The first of a series of Congressional hearings exploring private equity’s tax treatment was marked by both Senators and witnesses urging caution regarding proposed changes to the tax treatment of carried interest.
As other committees examined aspects of the hedge fund industry on Capitol Hill today, the Senate Finance Committee’s standing-room-only crowd heard Kate Mitchell, managing director at Scale Venture Partners, argue that treatment of carried interest as capital gains is vital to the venture capital industry and well-deserved because of high risk factors involved in its investments.
Several questions specific to private equity and hedge funds arose during the hearing, though Mitchell stressed to the committee that venture capital is very distinct from other asset classes and did not speak on behalf of other partnerships that employ carried interest.
Following the hearing, Mitchell told PrivateEquityOnline she understands that representatives from those industries will be called to testify at future hearings on the matter.
Eric Solomon, assistant secretary for tax policy for the US Treasury, and Peter Orszag, director of the Congressional Budget Office, both repeatedly expressed concern over recently introduced legislation that would tax carry as ordinary income at 35 percent, as opposed to capital gains at 15 percent.
“We must be cautious about making significant changes to partnership tax rules that have worked successfully to promote and support entrepreneurship for many decades,” Solomon repeated at least four times during the hearing.
Senators from both political parties – including John Kerry, Orin Hatch, Mike Crapo, Jon Kyle, John Ensign and Charles Schumer – also noted concern. Schumer said that as a senator from New York, his constituents have been calling him continuously on the carried interest tax issue.
“I think it’s important that our tax code continue to provide incentives for risk-taking and entrepreneurship, because new ideas and new businesses create good jobs,” he said. “Another important consideration – a vital one as far as I am concerned – is that no matter what we do ultimately about these issues, the United States and New York City must remain the leading country and city in the world for financial services and capital formation.”
He added that he was worried one industry might be singled out for tax reform “simply because people in that line of work are making a lot of money or have their names in the newspapers”.

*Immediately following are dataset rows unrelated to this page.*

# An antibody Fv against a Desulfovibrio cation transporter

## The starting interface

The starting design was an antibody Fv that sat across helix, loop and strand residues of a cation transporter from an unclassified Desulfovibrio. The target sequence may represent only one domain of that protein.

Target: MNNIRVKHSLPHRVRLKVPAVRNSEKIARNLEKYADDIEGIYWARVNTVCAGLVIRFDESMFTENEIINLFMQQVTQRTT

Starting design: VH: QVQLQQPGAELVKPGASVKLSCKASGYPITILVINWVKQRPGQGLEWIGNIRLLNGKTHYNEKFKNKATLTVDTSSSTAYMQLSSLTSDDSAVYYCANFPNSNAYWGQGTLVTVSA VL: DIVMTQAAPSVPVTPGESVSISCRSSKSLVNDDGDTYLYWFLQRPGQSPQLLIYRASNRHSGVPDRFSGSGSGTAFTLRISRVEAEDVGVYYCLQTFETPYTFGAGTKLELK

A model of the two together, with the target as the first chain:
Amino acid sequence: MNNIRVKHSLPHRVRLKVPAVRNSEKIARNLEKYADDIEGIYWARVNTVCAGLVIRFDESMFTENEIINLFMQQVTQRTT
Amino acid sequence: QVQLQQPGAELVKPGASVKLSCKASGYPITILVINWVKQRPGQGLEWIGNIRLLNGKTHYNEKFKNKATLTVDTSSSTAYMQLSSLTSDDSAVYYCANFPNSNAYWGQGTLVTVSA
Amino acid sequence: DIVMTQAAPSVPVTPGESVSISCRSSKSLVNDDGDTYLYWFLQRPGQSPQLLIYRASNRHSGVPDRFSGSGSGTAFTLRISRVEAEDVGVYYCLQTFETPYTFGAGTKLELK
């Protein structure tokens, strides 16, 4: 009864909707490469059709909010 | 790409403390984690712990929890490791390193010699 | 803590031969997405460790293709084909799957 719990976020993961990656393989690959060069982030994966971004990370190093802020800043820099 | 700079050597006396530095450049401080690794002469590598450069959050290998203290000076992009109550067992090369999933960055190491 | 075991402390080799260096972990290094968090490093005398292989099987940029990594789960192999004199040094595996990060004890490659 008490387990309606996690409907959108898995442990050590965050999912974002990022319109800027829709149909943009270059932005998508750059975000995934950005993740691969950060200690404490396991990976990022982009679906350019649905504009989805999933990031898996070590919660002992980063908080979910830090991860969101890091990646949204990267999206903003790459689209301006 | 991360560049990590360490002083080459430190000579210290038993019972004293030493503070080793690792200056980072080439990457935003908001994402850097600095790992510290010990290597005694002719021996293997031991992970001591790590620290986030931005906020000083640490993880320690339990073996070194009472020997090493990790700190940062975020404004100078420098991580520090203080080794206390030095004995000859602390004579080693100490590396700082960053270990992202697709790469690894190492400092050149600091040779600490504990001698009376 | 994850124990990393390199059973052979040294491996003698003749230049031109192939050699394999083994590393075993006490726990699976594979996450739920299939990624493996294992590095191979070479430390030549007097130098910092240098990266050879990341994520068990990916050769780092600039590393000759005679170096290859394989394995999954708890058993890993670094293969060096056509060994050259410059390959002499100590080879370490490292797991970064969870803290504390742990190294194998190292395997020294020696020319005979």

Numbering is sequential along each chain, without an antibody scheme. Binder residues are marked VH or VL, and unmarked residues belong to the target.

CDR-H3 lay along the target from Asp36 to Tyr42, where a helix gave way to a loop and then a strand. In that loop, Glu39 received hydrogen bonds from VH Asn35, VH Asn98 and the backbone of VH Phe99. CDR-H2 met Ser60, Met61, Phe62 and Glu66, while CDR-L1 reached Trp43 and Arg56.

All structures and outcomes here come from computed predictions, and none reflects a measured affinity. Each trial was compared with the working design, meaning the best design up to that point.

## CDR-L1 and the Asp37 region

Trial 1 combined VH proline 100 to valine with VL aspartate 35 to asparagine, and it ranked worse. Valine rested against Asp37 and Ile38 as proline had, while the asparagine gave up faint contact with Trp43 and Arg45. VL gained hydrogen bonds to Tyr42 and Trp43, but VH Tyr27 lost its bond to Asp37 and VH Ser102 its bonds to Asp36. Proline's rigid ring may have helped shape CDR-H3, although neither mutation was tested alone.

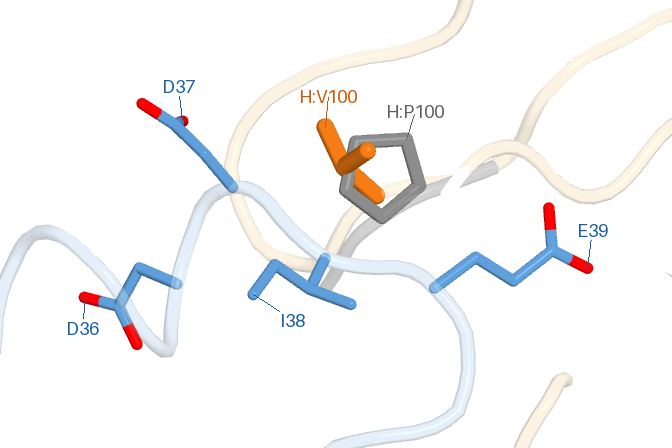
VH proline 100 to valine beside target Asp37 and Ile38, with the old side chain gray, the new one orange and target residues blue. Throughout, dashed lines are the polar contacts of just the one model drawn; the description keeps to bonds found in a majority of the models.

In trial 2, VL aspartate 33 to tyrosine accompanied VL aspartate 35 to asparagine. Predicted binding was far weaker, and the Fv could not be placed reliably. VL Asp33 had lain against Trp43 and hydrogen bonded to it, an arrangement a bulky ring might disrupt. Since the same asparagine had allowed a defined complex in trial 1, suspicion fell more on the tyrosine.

Hatch, too, said he was “very loth to tax partnerships just because the partners make a lot of money” – particularly given that “that money is not generally squirreled away in mattresses” but reinvested for the benefit of the economy, he said.
Aside from witness Marc Gergen, a professor at The University of Texas School of Law, the only individuals present who seemed markedly in favour of a change to the tax on carried interest was the committee’s chair, Max Baucus, and its ranking Republican member, Chuck Grassley.
“We can’t allow the carried interest tail to wag the capital gains dog,” Grassley said during his opening remarks. He stressed, however, that that the committee had yet to come to a decision and will hold further hearings on the matter.
Grassley and Baucus have already introduced legislation that would cause publicly traded partnerships, like Fortress Investment Group and The Blackstone Group, to be taxed as corporations, meaning they would be subject to two levels of taxes as opposed to one.
The issue was briefly discussed at today’s hearing, and will be further examined by the Senate Finance Committee at future hearings.
The powerful House Ways and Means committee, whose jurisdiction includes taxes and international trade, has also said it will hold hearings this summer on private equity.